Task to carry out
Will you write out the data exactly, excluding every picture?

Records supplied
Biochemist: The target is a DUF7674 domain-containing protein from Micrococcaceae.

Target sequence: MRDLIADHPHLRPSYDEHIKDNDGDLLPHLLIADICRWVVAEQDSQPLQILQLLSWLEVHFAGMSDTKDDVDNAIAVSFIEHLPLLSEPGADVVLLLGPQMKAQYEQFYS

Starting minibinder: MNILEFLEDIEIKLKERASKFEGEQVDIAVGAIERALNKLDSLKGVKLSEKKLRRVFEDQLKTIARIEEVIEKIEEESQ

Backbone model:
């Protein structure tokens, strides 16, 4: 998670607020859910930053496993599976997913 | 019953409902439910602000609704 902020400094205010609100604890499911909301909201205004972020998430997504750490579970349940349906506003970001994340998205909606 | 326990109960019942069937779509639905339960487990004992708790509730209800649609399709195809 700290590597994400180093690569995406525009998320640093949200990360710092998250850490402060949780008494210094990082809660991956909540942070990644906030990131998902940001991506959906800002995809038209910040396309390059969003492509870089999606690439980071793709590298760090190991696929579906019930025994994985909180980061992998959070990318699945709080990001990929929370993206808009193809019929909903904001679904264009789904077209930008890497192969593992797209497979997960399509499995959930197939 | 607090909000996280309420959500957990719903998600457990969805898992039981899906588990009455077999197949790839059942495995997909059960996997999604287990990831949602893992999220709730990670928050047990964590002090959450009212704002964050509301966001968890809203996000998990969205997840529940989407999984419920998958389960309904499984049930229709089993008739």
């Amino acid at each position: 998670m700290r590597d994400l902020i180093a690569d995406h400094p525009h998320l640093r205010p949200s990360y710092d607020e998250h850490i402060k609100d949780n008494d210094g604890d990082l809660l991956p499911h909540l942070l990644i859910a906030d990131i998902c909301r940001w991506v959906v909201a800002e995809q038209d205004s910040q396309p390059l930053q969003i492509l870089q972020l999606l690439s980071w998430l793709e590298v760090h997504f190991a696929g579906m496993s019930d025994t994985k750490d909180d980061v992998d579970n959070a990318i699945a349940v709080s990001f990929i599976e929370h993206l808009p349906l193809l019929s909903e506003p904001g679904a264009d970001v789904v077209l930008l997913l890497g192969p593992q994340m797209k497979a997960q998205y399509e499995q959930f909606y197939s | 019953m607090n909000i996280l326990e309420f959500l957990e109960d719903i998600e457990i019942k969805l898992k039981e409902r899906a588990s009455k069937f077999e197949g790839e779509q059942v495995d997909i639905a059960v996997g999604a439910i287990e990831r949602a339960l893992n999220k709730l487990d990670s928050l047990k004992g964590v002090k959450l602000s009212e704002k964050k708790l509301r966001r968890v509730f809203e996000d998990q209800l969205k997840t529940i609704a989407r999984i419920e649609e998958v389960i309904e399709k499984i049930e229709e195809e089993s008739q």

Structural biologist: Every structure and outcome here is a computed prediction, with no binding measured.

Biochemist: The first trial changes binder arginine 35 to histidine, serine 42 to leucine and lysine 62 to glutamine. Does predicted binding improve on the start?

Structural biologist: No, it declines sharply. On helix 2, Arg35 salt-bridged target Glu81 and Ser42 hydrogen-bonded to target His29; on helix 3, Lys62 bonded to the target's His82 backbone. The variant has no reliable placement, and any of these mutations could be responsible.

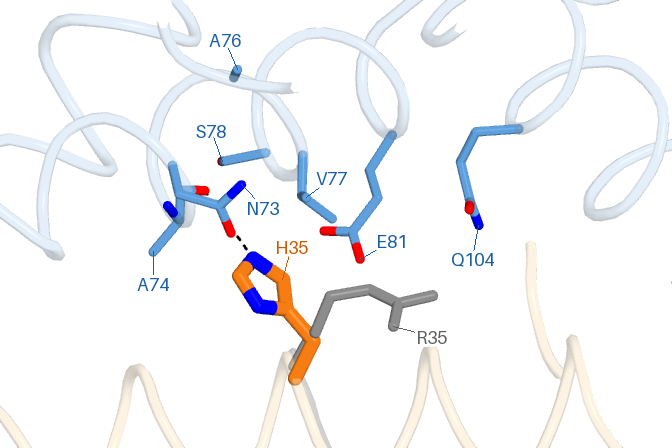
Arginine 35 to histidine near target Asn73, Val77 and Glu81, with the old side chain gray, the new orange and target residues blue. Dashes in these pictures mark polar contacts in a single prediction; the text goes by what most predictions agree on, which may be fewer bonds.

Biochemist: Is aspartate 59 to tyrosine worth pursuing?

Exercise output
Biochemist: The target is a DUF7674 domain-containing protein from Micrococcaceae.

Target sequence: MRDLIADHPHLRPSYDEHIKDNDGDLLPHLLIADICRWVVAEQDSQPLQILQLLSWLEVHFAGMSDTKDDVDNAIAVSFIEHLPLLSEPGADVVLLLGPQMKAQYEQFYS

Starting minibinder: MNILEFLEDIEIKLKERASKFEGEQVDIAVGAIERALNKLDSLKGVKLSEKKLRRVFEDQLKTIARIEEVIEKIEEESQ

Backbone model:
């Protein structure tokens, strides 16, 4: 998670607020859910930053496993599976997913 | 019953409902439910602000609704 902020400094205010609100604890499911909301909201205004972020998430997504750490579970349940349906506003970001994340998205909606 | 326990109960019942069937779509639905339960487990004992708790509730209800649609399709195809 700290590597994400180093690569995406525009998320640093949200990360710092998250850490402060949780008494210094990082809660991956909540942070990644906030990131998902940001991506959906800002995809038209910040396309390059969003492509870089999606690439980071793709590298760090190991696929579906019930025994994985909180980061992998959070990318699945709080990001990929929370993206808009193809019929909903904001679904264009789904077209930008890497192969593992797209497979997960399509499995959930197939 | 607090909000996280309420959500957990719903998600457990969805898992039981899906588990009455077999197949790839059942495995997909059960996997999604287990990831949602893992999220709730990670928050047990964590002090959450009212704002964050509301966001968890809203996000998990969205997840529940989407999984419920998958389960309904499984049930229709089993008739």
């Amino acid at each position: 998670m700290r590597d994400l902020i180093a690569d995406h400094p525009h998320l640093r205010p949200s990360y710092d607020e998250h850490i402060k609100d949780n008494d210094g604890d990082l809660l991956p499911h909540l942070l990644i859910a906030d990131i998902c909301r940001w991506v959906v909201a800002e995809q038209d205004s910040q396309p390059l930053q969003i492509l870089q972020l999606l690439s980071w998430l793709e590298v760090h997504f190991a696929g579906m496993s019930d025994t994985k750490d909180d980061v992998d579970n959070a990318i699945a349940v709080s990001f990929i599976e929370h993206l808009p349906l193809l019929s909903e506003p904001g679904a264009d970001v789904v077209l930008l997913l890497g192969p593992q994340m797209k497979a997960q998205y399509e499995q959930f909606y197939s | 019953m607090n909000i996280l326990e309420f959500l957990e109960d719903i998600e457990i019942k969805l898992k039981e409902r899906a588990s009455k069937f077999e197949g790839e779509q059942v495995d997909i639905a059960v996997g999604a439910i287990e990831r949602a339960l893992n999220k709730l487990d990670s928050l047990k004992g964590v002090k959450l602000s009212e704002k964050k708790l509301r966001r968890v509730f809203e996000d998990q209800l969205k997840t529940i609704a989407r999984i419920e649609e998958v389960i309904e399709k499984i049930e229709e195809e089993s008739q």

Structural biologist: Every structure and outcome here is a computed prediction, with no binding measured.

Biochemist: The first trial changes binder arginine 35 to histidine, serine 42 to leucine and lysine 62 to glutamine. Does predicted binding improve on the start?

Structural biologist: No, it declines sharply. On helix 2, Arg35 salt-bridged target Glu81 and Ser42 hydrogen-bonded to target His29; on helix 3, Lys62 bonded to the target's His82 backbone. The variant has no reliable placement, and any of these mutations could be responsible.

Arginine 35 to histidine near target Asn73, Val77 and Glu81, with the old side chain gray, the new orange and target residues blue. Dashes in these pictures mark polar contacts in a single prediction; the text goes by what most predictions agree on, which may be fewer bonds.

Biochemist: Is aspartate 59 to tyrosine worth pursuing?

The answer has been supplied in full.